> _Problem details_: With the pictures left out, write out the records verbatim.

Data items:
* * *

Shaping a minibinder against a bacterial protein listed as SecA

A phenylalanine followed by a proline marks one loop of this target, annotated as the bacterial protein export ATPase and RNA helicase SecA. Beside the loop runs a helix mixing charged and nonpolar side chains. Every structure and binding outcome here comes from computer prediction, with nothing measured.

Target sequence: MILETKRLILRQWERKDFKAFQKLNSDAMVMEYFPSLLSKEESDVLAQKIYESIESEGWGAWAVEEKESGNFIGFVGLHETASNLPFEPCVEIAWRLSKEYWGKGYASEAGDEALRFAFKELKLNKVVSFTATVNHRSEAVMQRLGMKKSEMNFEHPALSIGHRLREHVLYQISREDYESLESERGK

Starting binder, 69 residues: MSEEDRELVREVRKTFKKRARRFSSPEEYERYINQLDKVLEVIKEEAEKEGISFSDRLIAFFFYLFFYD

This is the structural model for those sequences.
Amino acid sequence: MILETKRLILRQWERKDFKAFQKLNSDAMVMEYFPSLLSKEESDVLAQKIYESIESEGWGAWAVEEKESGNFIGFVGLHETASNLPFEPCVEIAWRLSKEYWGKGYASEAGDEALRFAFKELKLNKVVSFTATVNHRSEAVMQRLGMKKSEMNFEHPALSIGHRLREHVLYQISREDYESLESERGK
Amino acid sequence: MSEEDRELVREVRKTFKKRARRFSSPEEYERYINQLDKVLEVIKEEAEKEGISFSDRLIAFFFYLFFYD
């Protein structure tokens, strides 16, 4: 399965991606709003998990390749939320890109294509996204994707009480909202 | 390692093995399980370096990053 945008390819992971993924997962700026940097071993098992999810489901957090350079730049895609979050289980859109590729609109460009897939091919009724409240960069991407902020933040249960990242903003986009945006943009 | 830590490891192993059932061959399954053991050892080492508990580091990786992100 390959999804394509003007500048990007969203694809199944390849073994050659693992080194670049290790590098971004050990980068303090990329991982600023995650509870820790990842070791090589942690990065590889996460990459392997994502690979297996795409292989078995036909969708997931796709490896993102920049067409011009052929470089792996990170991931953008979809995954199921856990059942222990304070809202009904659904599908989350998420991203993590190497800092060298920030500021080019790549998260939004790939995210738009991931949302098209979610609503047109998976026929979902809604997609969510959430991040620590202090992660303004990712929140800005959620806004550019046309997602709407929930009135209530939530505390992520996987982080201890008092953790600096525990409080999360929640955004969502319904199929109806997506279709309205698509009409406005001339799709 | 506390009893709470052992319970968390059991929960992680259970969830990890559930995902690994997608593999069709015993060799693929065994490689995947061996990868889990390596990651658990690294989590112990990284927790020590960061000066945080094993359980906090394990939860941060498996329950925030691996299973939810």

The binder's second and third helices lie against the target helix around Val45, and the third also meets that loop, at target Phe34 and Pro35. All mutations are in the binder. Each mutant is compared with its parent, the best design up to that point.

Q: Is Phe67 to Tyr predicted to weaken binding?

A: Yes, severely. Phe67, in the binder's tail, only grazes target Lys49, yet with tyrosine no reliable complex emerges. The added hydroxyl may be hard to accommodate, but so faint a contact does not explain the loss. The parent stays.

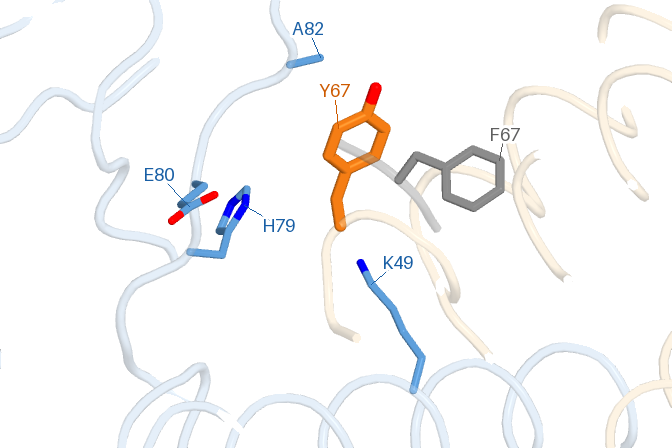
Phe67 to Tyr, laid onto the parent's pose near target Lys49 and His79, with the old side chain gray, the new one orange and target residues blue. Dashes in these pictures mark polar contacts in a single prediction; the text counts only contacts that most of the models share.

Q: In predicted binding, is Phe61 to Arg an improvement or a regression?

* * *

> _Response to this exercise_:
Shaping a minibinder against a bacterial protein listed as SecA

A phenylalanine followed by a proline marks one loop of this target, annotated as the bacterial protein export ATPase and RNA helicase SecA. Beside the loop runs a helix mixing charged and nonpolar side chains. Every structure and binding outcome here comes from computer prediction, with nothing measured.

Target sequence: MILETKRLILRQWERKDFKAFQKLNSDAMVMEYFPSLLSKEESDVLAQKIYESIESEGWGAWAVEEKESGNFIGFVGLHETASNLPFEPCVEIAWRLSKEYWGKGYASEAGDEALRFAFKELKLNKVVSFTATVNHRSEAVMQRLGMKKSEMNFEHPALSIGHRLREHVLYQISREDYESLESERGK

Starting binder, 69 residues: MSEEDRELVREVRKTFKKRARRFSSPEEYERYINQLDKVLEVIKEEAEKEGISFSDRLIAFFFYLFFYD

This is the structural model for those sequences.
Amino acid sequence: MILETKRLILRQWERKDFKAFQKLNSDAMVMEYFPSLLSKEESDVLAQKIYESIESEGWGAWAVEEKESGNFIGFVGLHETASNLPFEPCVEIAWRLSKEYWGKGYASEAGDEALRFAFKELKLNKVVSFTATVNHRSEAVMQRLGMKKSEMNFEHPALSIGHRLREHVLYQISREDYESLESERGK
Amino acid sequence: MSEEDRELVREVRKTFKKRARRFSSPEEYERYINQLDKVLEVIKEEAEKEGISFSDRLIAFFFYLFFYD
């Protein structure tokens, strides 16, 4: 399965991606709003998990390749939320890109294509996204994707009480909202 | 390692093995399980370096990053 945008390819992971993924997962700026940097071993098992999810489901957090350079730049895609979050289980859109590729609109460009897939091919009724409240960069991407902020933040249960990242903003986009945006943009 | 830590490891192993059932061959399954053991050892080492508990580091990786992100 390959999804394509003007500048990007969203694809199944390849073994050659693992080194670049290790590098971004050990980068303090990329991982600023995650509870820790990842070791090589942690990065590889996460990459392997994502690979297996795409292989078995036909969708997931796709490896993102920049067409011009052929470089792996990170991931953008979809995954199921856990059942222990304070809202009904659904599908989350998420991203993590190497800092060298920030500021080019790549998260939004790939995210738009991931949302098209979610609503047109998976026929979902809604997609969510959430991040620590202090992660303004990712929140800005959620806004550019046309997602709407929930009135209530939530505390992520996987982080201890008092953790600096525990409080999360929640955004969502319904199929109806997506279709309205698509009409406005001339799709 | 506390009893709470052992319970968390059991929960992680259970969830990890559930995902690994997608593999069709015993060799693929065994490689995947061996990868889990390596990651658990690294989590112990990284927790020590960061000066945080094993359980906090394990939860941060498996329950925030691996299973939810």

The binder's second and third helices lie against the target helix around Val45, and the third also meets that loop, at target Phe34 and Pro35. All mutations are in the binder. Each mutant is compared with its parent, the best design up to that point.

Q: Is Phe67 to Tyr predicted to weaken binding?

A: Yes, severely. Phe67, in the binder's tail, only grazes target Lys49, yet with tyrosine no reliable complex emerges. The added hydroxyl may be hard to accommodate, but so faint a contact does not explain the loss. The parent stays.

Phe67 to Tyr, laid onto the parent's pose near target Lys49 and His79, with the old side chain gray, the new one orange and target residues blue. Dashes in these pictures mark polar contacts in a single prediction; the text counts only contacts that most of the models share.

Q: In predicted binding, is Phe61 to Arg an improvement or a regression?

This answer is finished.